> _What is being asked_: From the data below, return all lines holding the string "drawn".

|---|

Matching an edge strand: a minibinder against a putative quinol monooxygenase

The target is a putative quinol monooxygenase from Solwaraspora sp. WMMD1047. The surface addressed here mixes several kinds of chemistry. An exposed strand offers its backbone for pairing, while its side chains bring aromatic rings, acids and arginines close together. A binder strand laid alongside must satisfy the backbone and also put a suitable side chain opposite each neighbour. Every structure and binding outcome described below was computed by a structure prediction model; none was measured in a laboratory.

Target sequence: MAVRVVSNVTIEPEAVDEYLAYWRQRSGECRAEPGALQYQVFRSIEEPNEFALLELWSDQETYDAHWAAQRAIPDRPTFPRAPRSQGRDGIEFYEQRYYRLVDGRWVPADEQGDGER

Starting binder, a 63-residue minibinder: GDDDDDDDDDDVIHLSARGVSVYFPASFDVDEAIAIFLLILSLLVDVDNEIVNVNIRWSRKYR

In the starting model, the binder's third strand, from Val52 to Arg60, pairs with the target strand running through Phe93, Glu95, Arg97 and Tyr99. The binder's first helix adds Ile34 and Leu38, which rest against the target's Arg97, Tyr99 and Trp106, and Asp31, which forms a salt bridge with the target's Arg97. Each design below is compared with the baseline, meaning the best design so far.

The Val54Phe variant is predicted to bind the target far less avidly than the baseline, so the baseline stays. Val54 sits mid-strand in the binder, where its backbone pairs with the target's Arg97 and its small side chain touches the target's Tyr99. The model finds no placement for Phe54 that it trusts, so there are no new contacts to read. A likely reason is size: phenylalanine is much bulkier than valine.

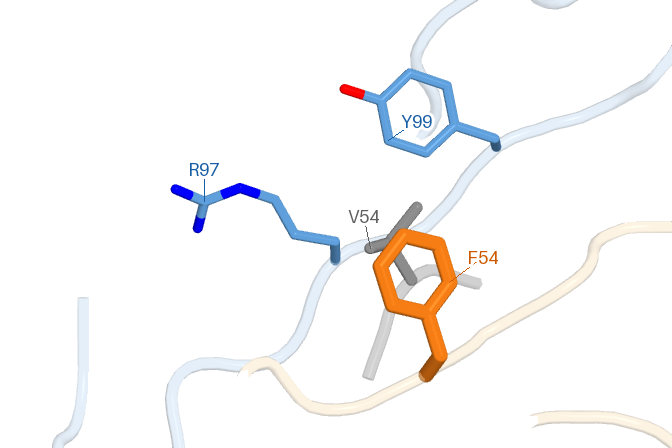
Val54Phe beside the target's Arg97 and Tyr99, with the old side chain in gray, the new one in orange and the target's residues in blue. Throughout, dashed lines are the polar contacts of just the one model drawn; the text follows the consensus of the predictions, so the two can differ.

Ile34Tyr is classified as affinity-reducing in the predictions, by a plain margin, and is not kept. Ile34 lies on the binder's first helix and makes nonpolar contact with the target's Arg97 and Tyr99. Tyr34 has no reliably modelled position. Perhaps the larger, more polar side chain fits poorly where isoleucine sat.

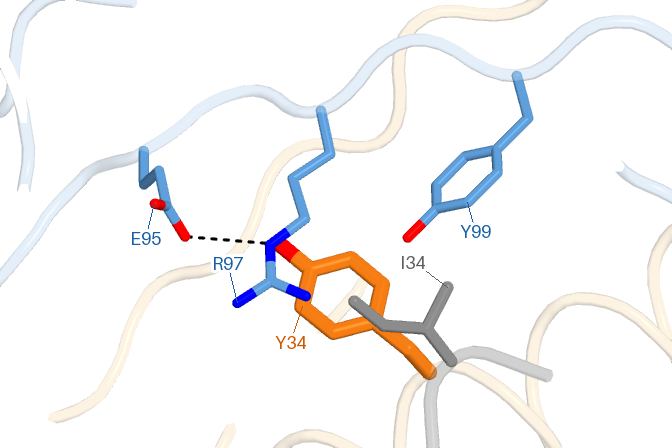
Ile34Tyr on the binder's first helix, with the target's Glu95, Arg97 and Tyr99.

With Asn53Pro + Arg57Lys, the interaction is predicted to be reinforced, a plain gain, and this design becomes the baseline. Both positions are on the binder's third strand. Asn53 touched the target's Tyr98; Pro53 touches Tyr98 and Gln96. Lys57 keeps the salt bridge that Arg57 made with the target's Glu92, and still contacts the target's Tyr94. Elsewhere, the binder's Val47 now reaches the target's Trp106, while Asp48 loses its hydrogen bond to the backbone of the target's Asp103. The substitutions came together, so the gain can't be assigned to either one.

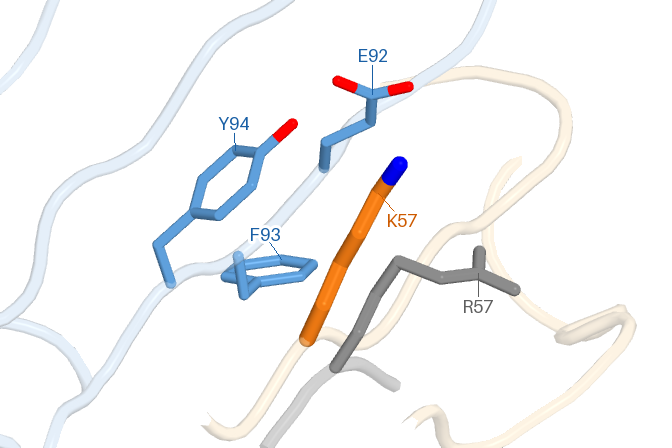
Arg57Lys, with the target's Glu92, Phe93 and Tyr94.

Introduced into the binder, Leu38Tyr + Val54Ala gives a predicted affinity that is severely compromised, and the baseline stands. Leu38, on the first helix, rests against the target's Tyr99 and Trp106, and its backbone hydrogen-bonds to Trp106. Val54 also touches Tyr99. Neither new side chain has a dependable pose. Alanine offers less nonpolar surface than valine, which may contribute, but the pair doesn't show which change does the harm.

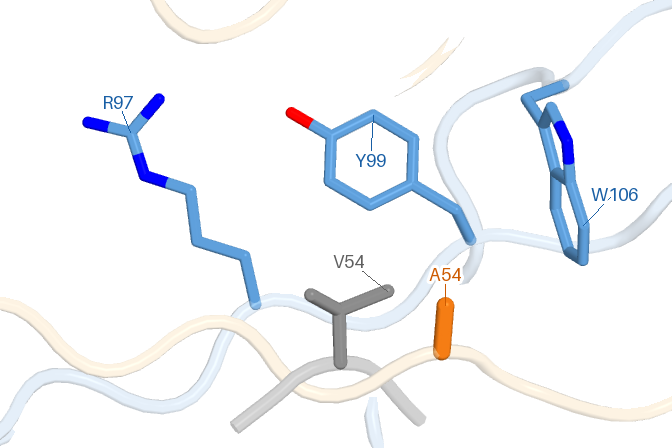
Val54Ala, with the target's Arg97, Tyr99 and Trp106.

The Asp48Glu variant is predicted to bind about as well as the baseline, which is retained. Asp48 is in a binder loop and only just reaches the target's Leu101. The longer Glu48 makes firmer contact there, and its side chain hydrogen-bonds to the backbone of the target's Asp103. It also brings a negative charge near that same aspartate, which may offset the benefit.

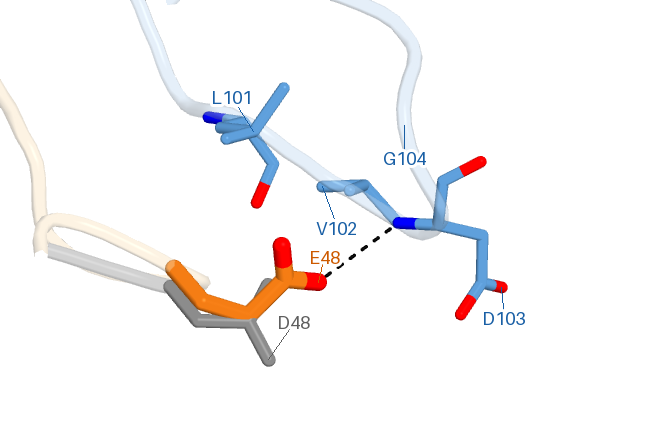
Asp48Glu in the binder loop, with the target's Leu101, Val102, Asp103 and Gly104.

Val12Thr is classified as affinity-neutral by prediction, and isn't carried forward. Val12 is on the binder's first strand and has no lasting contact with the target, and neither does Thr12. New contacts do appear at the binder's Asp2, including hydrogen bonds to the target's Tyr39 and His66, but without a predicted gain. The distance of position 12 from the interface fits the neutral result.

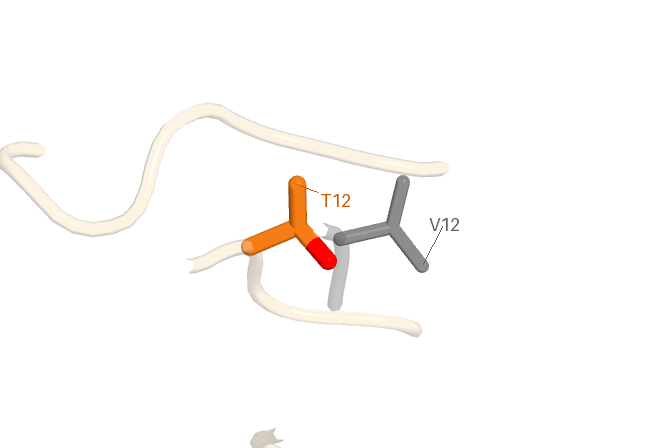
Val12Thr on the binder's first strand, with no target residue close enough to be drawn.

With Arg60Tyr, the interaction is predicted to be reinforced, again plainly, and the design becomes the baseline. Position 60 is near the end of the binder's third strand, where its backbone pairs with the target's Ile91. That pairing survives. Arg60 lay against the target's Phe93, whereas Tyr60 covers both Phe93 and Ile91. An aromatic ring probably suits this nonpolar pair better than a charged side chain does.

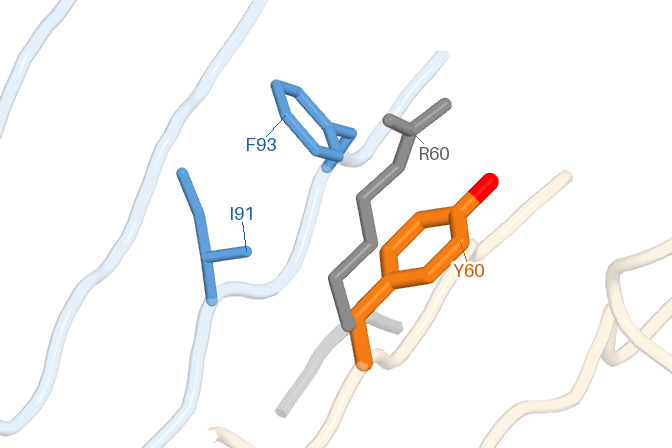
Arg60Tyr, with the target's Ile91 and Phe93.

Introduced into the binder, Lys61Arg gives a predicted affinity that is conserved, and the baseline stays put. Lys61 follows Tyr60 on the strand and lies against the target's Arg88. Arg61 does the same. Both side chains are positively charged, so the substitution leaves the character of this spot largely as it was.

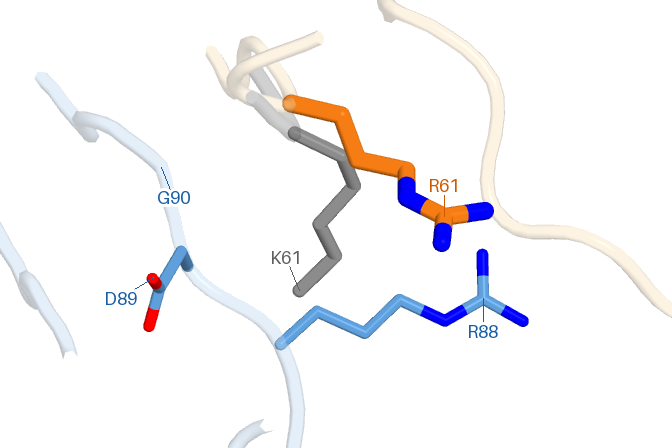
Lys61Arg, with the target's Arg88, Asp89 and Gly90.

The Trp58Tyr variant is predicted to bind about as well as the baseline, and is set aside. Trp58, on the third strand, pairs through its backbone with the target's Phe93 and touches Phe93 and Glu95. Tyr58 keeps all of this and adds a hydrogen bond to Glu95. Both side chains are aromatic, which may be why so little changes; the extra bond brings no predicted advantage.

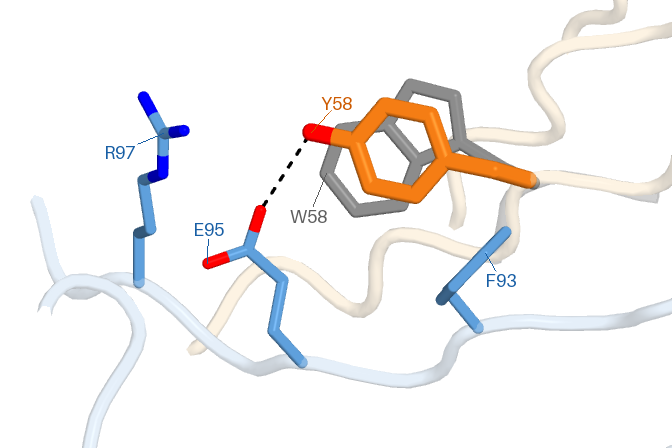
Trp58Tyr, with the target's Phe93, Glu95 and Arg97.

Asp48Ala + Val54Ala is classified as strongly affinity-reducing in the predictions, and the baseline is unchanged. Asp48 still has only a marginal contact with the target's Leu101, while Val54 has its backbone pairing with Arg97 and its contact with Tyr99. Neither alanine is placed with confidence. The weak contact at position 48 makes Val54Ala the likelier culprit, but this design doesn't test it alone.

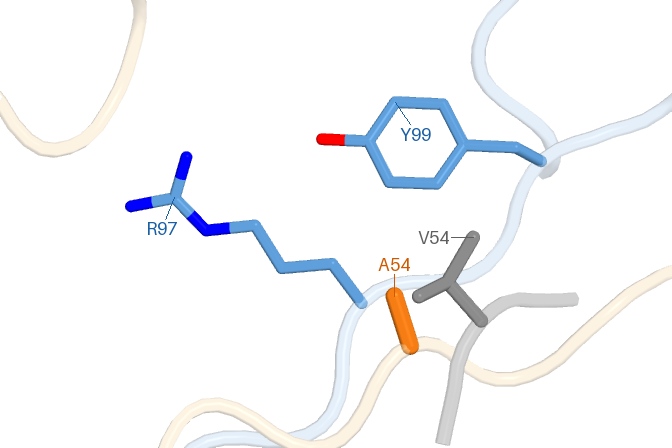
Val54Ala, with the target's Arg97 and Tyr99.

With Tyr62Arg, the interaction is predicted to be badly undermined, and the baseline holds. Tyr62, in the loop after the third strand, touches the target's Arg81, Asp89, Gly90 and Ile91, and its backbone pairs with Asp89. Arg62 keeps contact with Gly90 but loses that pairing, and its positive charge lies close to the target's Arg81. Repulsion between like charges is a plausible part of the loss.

|---|

> _Written response_:
Val54Phe beside the target's Arg97 and Tyr99, with the old side chain in gray, the new one in orange and the target's residues in blue. Throughout, dashed lines are the polar contacts of just the one model drawn; the text follows the consensus of the predictions, so the two can differ.
Val12Thr on the binder's first strand, with no target residue close enough to be drawn.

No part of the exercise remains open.